Em comunicado, a Gulbenkian explica que o prémio foi criado em 2005, em homenagem a Vasco Maria Eugénio de Almeida, conde de Vilalva, mecenas reconhecido pelo seu contributo para a preservação e valorização do património, especialmente no Alentejo. Após o falecimento da Condessa Maria Tereza de Vilalva em 2017, o prémio passou a associar também o seu nome, conforme indicado pela Gulbenkian.
Podem candidatar-se proprietários, promotores das intervenções ou equipas técnicas responsáveis, sendo aceites intervenções concluídas no ano anterior, no ano a que se reporta o prémio, ou em curso. As candidaturas devem ser enviadas em formato digital para premio.gulbenkian-vilalva@gulbenkian.pt, podendo incluir maquetes ou componentes visuais.

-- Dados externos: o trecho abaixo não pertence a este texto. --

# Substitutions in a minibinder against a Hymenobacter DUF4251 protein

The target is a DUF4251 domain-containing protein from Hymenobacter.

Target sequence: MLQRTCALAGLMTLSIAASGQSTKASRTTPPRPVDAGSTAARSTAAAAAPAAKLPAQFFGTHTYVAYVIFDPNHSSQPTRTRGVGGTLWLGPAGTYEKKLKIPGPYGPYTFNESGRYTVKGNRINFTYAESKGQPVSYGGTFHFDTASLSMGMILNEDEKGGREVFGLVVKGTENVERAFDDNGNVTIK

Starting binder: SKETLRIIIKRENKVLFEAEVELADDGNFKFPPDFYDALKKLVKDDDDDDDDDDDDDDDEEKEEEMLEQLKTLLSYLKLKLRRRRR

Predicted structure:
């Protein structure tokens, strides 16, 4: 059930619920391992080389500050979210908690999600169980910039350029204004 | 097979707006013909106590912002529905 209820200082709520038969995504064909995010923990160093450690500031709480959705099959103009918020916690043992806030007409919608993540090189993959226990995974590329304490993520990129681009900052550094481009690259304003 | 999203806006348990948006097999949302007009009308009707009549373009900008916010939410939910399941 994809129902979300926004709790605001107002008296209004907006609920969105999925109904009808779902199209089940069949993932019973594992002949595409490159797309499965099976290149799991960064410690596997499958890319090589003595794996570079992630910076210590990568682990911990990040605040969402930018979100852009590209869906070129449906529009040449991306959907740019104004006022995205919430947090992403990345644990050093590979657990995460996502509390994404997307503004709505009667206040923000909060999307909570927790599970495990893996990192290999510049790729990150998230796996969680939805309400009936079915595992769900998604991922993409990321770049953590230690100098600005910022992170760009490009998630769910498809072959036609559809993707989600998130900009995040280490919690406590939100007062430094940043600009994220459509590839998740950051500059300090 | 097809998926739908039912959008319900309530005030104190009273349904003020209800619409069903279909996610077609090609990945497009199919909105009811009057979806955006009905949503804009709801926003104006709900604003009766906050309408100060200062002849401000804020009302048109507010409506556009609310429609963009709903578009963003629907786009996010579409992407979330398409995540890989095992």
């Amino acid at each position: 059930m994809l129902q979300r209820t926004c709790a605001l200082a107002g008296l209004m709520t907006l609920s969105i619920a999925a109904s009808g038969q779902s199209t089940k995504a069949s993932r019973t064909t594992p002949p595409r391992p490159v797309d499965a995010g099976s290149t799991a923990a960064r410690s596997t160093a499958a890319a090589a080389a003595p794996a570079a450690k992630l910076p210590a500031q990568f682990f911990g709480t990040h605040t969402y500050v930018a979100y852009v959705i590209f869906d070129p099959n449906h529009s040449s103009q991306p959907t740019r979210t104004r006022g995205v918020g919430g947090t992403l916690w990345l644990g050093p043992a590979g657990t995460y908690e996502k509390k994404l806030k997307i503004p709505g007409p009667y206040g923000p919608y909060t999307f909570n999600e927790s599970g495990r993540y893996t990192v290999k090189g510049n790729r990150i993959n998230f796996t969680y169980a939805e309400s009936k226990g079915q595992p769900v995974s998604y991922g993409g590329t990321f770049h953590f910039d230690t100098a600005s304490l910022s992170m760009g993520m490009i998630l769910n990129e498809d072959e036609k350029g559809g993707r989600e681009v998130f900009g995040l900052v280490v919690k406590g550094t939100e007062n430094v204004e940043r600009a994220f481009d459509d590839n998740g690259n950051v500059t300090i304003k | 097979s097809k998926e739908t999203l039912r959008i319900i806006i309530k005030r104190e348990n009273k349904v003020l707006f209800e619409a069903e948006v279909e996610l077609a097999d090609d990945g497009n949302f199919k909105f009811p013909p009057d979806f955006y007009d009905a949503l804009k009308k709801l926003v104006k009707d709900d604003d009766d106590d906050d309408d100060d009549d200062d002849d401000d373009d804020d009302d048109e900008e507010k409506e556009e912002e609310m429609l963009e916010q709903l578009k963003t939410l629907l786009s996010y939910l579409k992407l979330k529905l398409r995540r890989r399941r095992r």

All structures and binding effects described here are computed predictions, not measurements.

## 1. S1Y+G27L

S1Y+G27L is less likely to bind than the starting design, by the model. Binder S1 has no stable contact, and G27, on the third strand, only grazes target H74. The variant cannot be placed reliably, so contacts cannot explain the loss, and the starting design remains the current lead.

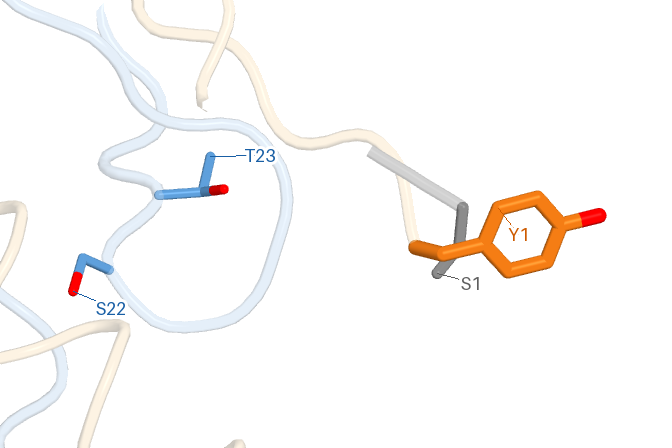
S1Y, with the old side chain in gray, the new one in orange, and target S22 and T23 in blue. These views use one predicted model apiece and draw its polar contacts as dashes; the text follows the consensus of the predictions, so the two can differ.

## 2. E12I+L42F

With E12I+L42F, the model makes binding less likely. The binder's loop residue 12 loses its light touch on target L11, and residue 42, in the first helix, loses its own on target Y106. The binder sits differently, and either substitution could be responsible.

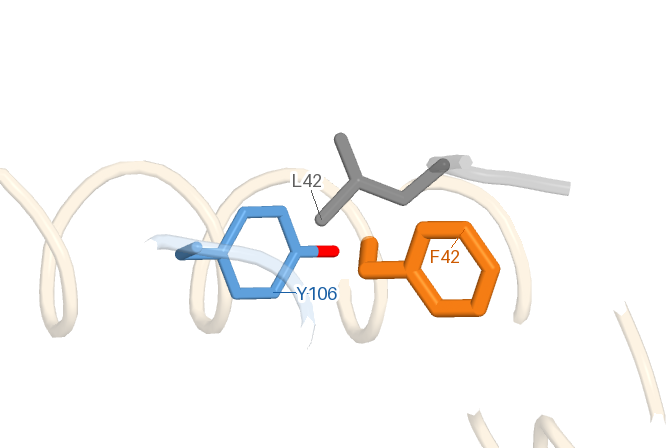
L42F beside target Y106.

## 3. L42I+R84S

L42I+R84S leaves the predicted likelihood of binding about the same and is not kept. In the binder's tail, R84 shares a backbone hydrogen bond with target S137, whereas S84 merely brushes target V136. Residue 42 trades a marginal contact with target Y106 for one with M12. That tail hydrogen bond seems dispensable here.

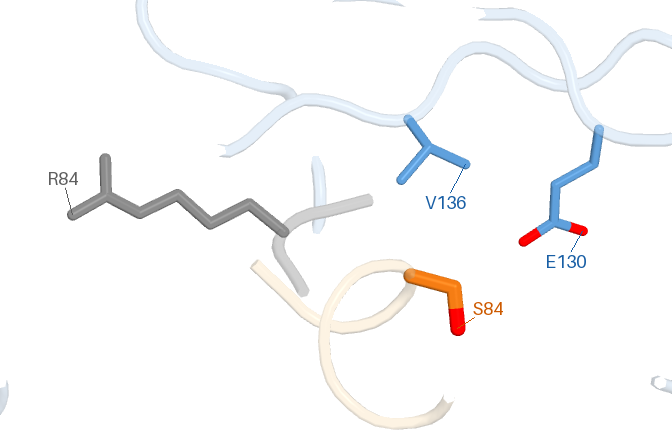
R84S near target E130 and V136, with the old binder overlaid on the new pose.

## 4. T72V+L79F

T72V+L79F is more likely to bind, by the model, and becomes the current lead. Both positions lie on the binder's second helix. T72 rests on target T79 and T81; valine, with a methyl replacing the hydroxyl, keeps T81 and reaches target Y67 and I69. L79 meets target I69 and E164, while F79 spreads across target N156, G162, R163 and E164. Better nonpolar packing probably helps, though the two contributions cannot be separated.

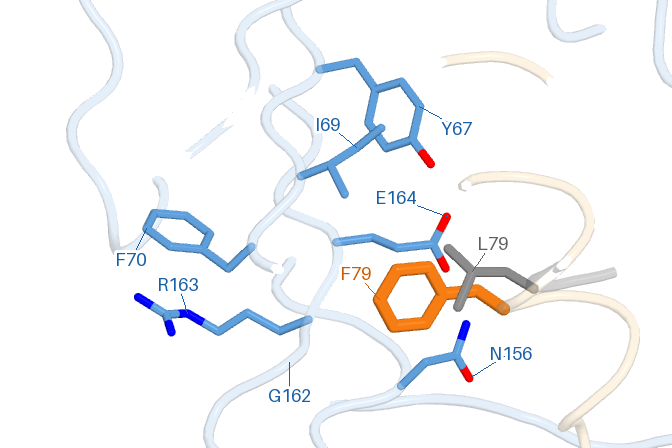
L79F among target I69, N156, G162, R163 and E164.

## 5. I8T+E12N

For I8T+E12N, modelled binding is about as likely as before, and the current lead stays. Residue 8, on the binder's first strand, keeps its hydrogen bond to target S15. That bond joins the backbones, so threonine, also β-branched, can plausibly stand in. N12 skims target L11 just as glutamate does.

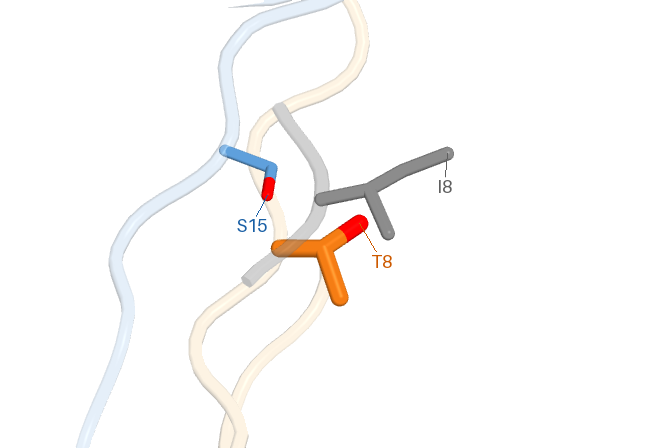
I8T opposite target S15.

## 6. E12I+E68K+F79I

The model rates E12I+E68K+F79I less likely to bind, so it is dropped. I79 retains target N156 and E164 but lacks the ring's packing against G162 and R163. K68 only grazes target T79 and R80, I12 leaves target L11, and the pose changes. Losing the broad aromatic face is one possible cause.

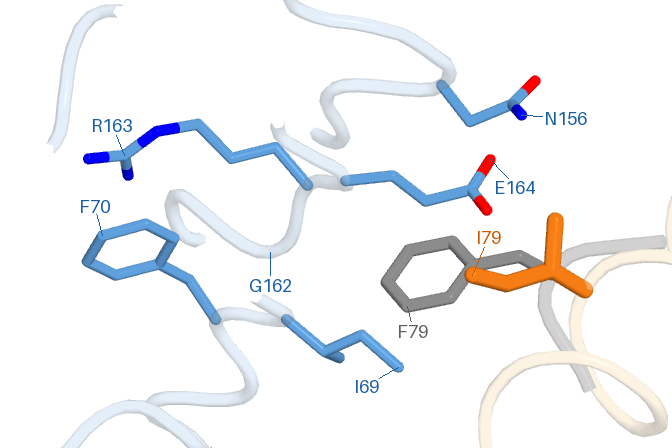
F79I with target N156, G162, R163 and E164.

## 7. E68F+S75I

Serão valorizadas intervenções que preservem bens de inquestionável valor cultural, promovam a reutilização e inserção dos bens e sigam boas práticas técnicas. O júri considera ainda a criatividade cultural, o envolvimento de comunidades locais e o contributo para a sustentabilidade e transmissão de saberes intergeracionais.
A decisão final cabe ao conselho de administração da Fundação Calouste Gulbenkian, com base numa proposta do júri do prémio. O vencedor será comunicado por escrito e a entrega decorrerá numa cerimónia pública, em data e local a anunciar pela fundação.